While Democratic lawmakers have generally opposed GOP-led efforts to change the foreign gift reporting threshold, three Democrats–Joe Courtney (D-CT), Susan Wild (D-PA), and Kathy Manning (D-NC)–voted with Republicans in favor of the legislation. During the markup, both Reps. Manning and Courtney mentioned foreign influence on college and university campuses, highlighting the bipartisan concerns over institutions’ connections to foreign countries, specifically China. Of note, Chair Foxx sought to tie the bill to the Israel-Hamas war in the markup, asserting postsecondary education is a target for adversaries to steal secrets and undermine national principles, which could give the bill some political expediency in the House as lawmakers seek to respond to that crisis. Foxx told reporters following the markup that she was hopeful the bill would be taken up by the full chamber “fairly soon.” However, it is unclear when the House may consider the bill and whether it would do so as a standalone measure or packaged with other legislation to reauthorize the Higher Education Act.
CASE signed on to a letter led by ACE to the committee sent ahead of the markup laying out higher education’s concerns with the bill and requesting certain sections be struck from the measure. Unfortunately, the committee neglected to address their concerns and kept the problematic provisions in the bill. CASE will continue to urge Congress to address concerns prior to final consideration and passage.
Bipartisan Senate Bill Introduced Legislation Banning Legacy Admissions
On November 7, Sen.

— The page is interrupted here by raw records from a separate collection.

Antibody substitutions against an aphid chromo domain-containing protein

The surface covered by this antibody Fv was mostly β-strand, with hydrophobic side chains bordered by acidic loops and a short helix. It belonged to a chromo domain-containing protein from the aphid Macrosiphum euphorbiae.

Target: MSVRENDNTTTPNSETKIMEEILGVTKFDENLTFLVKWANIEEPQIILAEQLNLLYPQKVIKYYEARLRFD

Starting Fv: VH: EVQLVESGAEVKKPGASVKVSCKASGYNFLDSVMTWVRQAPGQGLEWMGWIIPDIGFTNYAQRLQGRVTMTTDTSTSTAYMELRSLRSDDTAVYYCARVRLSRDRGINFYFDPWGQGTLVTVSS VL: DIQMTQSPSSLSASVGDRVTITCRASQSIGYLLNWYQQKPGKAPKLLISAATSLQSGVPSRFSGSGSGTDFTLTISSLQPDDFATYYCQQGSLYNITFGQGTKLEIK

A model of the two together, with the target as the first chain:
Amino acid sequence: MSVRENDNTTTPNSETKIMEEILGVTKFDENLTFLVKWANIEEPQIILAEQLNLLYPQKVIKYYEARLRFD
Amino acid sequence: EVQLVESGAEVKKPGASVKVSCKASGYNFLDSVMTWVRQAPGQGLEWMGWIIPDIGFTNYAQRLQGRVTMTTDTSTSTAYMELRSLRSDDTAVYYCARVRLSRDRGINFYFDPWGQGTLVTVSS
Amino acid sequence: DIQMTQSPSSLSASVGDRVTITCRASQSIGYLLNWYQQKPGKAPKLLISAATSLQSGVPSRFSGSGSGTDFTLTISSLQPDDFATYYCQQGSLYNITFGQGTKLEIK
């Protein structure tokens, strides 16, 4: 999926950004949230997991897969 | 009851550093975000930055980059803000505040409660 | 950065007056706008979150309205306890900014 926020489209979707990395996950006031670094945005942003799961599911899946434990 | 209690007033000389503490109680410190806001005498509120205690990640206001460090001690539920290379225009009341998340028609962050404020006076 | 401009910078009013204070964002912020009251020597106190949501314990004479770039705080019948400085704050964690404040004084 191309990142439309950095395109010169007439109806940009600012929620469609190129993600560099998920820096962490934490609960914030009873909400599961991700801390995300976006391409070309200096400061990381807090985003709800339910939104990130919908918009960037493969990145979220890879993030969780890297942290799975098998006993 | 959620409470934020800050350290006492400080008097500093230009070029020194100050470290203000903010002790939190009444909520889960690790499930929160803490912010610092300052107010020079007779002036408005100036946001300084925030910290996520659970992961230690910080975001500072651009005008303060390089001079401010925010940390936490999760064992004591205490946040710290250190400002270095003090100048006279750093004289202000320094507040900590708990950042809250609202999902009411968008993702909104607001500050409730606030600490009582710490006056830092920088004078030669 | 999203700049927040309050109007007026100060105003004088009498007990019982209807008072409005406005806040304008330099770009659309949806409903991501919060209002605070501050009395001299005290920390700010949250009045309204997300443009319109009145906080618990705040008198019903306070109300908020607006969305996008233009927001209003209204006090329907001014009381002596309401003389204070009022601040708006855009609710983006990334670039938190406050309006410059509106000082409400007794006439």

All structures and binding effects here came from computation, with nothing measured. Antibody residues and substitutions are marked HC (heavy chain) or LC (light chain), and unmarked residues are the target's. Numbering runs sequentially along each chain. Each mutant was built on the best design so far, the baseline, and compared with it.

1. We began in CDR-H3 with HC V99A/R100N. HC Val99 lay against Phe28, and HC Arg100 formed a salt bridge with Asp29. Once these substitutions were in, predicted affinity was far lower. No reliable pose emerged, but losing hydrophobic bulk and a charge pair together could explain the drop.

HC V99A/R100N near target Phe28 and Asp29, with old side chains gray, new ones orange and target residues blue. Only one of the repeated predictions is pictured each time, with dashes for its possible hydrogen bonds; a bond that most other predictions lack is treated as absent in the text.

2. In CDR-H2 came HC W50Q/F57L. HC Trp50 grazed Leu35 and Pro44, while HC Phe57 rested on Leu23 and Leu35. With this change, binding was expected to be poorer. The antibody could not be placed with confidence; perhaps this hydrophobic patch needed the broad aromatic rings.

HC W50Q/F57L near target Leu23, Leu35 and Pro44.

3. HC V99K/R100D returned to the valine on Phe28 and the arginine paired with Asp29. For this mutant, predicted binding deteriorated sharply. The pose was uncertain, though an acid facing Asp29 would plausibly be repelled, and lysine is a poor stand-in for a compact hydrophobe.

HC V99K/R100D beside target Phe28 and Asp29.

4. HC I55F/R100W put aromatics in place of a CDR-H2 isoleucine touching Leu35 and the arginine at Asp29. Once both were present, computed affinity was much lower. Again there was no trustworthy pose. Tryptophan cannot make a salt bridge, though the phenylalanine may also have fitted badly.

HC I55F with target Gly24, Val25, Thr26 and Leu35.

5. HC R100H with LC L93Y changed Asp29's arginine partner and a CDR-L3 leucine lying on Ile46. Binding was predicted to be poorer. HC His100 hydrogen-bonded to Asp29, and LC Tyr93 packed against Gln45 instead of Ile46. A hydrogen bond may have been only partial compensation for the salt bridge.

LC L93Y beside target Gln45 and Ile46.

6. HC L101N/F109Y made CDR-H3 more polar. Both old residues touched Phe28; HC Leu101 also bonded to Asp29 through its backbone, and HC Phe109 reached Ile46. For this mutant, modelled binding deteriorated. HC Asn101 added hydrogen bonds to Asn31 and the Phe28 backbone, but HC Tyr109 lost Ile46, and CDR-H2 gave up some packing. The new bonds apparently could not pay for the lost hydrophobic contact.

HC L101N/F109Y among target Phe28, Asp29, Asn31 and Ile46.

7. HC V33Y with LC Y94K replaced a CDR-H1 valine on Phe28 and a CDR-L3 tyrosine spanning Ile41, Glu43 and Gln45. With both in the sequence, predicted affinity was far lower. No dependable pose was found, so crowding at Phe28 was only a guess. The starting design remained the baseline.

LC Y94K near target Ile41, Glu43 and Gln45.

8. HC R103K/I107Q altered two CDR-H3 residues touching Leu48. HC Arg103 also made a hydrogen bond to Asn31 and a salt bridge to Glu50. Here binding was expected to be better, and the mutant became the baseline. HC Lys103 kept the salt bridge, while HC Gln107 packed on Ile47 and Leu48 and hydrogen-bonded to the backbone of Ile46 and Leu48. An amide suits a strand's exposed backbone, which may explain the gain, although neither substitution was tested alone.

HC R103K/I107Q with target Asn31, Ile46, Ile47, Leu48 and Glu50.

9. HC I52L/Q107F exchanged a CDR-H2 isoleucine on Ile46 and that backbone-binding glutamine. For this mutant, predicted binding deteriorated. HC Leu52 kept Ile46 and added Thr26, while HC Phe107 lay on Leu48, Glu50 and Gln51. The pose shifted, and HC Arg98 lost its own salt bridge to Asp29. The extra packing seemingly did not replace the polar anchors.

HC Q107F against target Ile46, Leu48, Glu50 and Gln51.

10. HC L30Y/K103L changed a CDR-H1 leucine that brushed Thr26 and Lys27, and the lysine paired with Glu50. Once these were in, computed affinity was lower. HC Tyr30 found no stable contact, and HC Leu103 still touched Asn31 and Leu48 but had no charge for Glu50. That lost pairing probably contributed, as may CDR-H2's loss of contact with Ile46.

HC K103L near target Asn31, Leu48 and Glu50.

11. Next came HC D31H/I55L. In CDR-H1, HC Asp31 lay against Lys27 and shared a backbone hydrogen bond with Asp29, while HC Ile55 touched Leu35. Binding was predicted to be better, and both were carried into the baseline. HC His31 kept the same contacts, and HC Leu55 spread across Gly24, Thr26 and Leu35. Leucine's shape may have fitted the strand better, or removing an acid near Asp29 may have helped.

Tim Kaine (D-VA) and Sen. Todd Young (R-IN) introduced legislation–Merit-Based Educational Reforms and Institutional Transparency (MERIT) Act (S. 3232)–that would effectively end the practice of legacy admissions. The bill would amend the Higher Education Act to add a new standard for accreditation, preventing accredited colleges and universities from giving applicants “preferential treatment” during the admissions process. Preferential treatment would include making an admissions decision where an applicant’s relationship with an alumnus of, or donor to, the institution serves as the determinative factor. The bill does clarify, however, that this new standard should not be perceived as preventing institutions from considering an applicant’s genuine interest in the college or university as part of the admissions process.
Of note, Sen. Young is the first congressional Republican to support legislation seeking to outlaw legacy admissions. Earlier this year, Sen. Jeff Merkley (D-OR) and Rep. Jamal Bowman (D-NY) reintroduced the Fair College Admissions for Students Act (H.R. 4900, S. 2524) this summer, which would ban colleges and universities that participate in federal student aid programs from giving preferential treatment in the admissions process to legacy students or donors. Unlike the MERIT Act, that bill only has Democratic support (43 House cosponsors, 2 Senate cosponsors). A House companion for the MERIT Act has not been introduced, and the Senate version has no cosponsors.
CASE has consistently taken the position that institutions are best able to determine whether an applicant’s familial ties to alumni should be considered a factor when building a holistic, diverse admissions class. In light of the Supreme Court’s decision on race-conscious admissions, CASE is encouraging members and institutional leaders to re-examine their admissions policies and practices to determine how best to achieve a diverse student body.